The difference in application is mainly due to their supported distances. In the whole, these 100G standard transceivers and DAC/ AOC cable assemblies are typically used for distances less than 40 km, together with future 100G SWDM4 module. When combined with DWDM technology, these modules can also support longer distances. 100G PAM4 is typically for distances between 40 km and 80 km. And coherent CFP/CFP2 DWDM optical transceivers are for 100G metro/DCI connectivity more than 80 km or a long-haul link more than 1000 km.

Typical application distances for different 100G devices Figure 5: Typical application distances for different 100G devices.

Note: There’s a simple way to move to 100G if you do not bother to change your present infrastructure. That is by using 100G transponder/muxponder.

100G transponder/ muxponder is a device that aggregates multiple lower rate services onto a 100G DWDM link typically for long-distance transmission. The 100G muxponder can multiplex multiprotocol and multi-rate services instead of only one type, such as 8GFC, 10GbE LAN/SAN, 40GbE LAN, OTU2, STM64/OC-192, etc. The benefit of using 100G transponder/muxponder is that a redesign of the network is not required. The muxponder/transponder uses an existing wavelength in the DWDM network. In comparison with other solutions, the 100G muxponder saves considerable space and costs for space and energy.

Follow the Path of 100G When You Can!

If you still think that you can stay well at 10Gbps or even 100/1000Mbps, you’re deemed to be out of the Gigabit game. 100G is rapidly growing in major data centers and will soon take up a large amount of the network traffic.
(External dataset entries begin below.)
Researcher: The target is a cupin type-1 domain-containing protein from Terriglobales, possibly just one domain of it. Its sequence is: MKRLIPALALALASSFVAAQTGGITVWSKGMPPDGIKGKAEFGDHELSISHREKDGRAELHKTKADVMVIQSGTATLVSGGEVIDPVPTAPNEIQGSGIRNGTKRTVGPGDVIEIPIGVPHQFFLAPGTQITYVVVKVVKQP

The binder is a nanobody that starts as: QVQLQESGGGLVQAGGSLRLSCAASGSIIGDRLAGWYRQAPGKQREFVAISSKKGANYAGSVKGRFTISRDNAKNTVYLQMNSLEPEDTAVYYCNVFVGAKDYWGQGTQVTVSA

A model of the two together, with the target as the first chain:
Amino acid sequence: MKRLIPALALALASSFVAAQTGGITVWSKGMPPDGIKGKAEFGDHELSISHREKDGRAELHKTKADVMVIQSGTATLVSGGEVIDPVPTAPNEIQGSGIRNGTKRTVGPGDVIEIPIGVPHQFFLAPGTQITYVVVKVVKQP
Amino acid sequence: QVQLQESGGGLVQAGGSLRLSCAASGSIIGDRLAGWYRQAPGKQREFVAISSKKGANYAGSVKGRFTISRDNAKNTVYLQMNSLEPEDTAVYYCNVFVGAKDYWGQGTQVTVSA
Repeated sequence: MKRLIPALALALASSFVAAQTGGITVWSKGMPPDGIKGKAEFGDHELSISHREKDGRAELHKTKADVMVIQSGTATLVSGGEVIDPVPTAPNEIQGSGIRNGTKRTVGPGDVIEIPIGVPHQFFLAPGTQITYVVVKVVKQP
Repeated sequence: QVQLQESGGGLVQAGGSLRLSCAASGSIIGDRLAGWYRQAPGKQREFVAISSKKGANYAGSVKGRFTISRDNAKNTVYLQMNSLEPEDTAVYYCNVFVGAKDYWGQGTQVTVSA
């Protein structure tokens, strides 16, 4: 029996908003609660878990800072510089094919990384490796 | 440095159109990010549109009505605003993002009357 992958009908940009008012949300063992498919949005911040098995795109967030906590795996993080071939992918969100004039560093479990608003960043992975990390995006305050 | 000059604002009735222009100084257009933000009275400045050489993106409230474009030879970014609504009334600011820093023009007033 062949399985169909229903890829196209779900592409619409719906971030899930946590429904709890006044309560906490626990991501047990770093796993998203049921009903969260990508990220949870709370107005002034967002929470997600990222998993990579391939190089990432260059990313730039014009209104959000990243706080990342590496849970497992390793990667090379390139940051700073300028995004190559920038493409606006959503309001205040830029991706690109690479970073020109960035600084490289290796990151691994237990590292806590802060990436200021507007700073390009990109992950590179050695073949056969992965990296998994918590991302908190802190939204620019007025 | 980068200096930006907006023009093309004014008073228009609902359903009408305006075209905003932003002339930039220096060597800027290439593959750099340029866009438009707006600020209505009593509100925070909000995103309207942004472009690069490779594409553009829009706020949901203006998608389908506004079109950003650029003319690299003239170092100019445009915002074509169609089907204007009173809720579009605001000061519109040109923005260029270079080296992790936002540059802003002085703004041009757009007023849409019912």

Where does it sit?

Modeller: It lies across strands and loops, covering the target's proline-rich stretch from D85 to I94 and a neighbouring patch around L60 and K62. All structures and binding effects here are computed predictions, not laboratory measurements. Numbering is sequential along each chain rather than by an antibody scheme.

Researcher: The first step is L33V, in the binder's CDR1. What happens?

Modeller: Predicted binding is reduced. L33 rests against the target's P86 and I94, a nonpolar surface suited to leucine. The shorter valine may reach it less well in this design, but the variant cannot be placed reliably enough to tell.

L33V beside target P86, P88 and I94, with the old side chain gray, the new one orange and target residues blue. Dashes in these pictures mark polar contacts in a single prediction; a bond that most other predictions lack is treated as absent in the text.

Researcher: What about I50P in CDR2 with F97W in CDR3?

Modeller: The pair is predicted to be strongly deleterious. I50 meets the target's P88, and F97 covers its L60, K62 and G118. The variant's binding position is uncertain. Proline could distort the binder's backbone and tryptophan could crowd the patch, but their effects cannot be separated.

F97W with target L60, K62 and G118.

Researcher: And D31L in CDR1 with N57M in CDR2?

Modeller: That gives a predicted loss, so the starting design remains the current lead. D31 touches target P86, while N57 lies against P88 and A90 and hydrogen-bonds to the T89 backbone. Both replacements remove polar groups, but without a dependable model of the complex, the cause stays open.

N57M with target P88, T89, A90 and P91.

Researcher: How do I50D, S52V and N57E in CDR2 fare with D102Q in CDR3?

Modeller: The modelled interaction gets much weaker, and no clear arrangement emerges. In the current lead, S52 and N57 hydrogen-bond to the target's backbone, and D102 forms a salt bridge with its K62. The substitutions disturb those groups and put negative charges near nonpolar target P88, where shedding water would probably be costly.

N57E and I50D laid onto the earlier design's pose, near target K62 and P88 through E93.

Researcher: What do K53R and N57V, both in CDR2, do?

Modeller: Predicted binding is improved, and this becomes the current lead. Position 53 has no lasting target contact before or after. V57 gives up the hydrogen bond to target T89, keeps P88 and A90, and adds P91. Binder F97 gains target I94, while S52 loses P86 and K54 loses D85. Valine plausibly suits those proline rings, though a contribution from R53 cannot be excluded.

Technologies like 100G PAM4 and 100G coherent CFPs will enrich your communication with the world more, and in a smoother and easier way.

Key Acronyms:
PAM4 = Pulse Amplitude Modulation
SWDM = Shortwave Wavelength Division Multiplexing
DCI = Data Center Interconnect
OFC = Optical Fiber Communication Conference and Exposition
QSFP28 = Quad small form-factor pluggable 28
CFP = C-form factor pluggable
CFP2, CFP4 = Next generations of CFP
DCO = Digital Coherent Optic
ACO = Analog Coherent Optic
DWDM = Dense wavelength division multiplexing
CXP = 120Gbps 12 lanes small form-factor pluggable
CPAK = Cisco’s proprietary 100 Gigabit Ethernet pluggable transceiver modules
DAC =Direct Attach Copper Cable
AOC = Active Optical Cable
MSA = Multi-source Agreements
RS-FEC = Reed Solomon Forward Error Correction
DP-QPSK = Dual Polarization Quadrature Phase Shift Keying
FC = Fibre Channel
LAN = Local area network
SAN = Storage Area Network
STM64/OC-192 = A variant of standard 10GbE, with transmission speeds up to 9.510912Gbit/s.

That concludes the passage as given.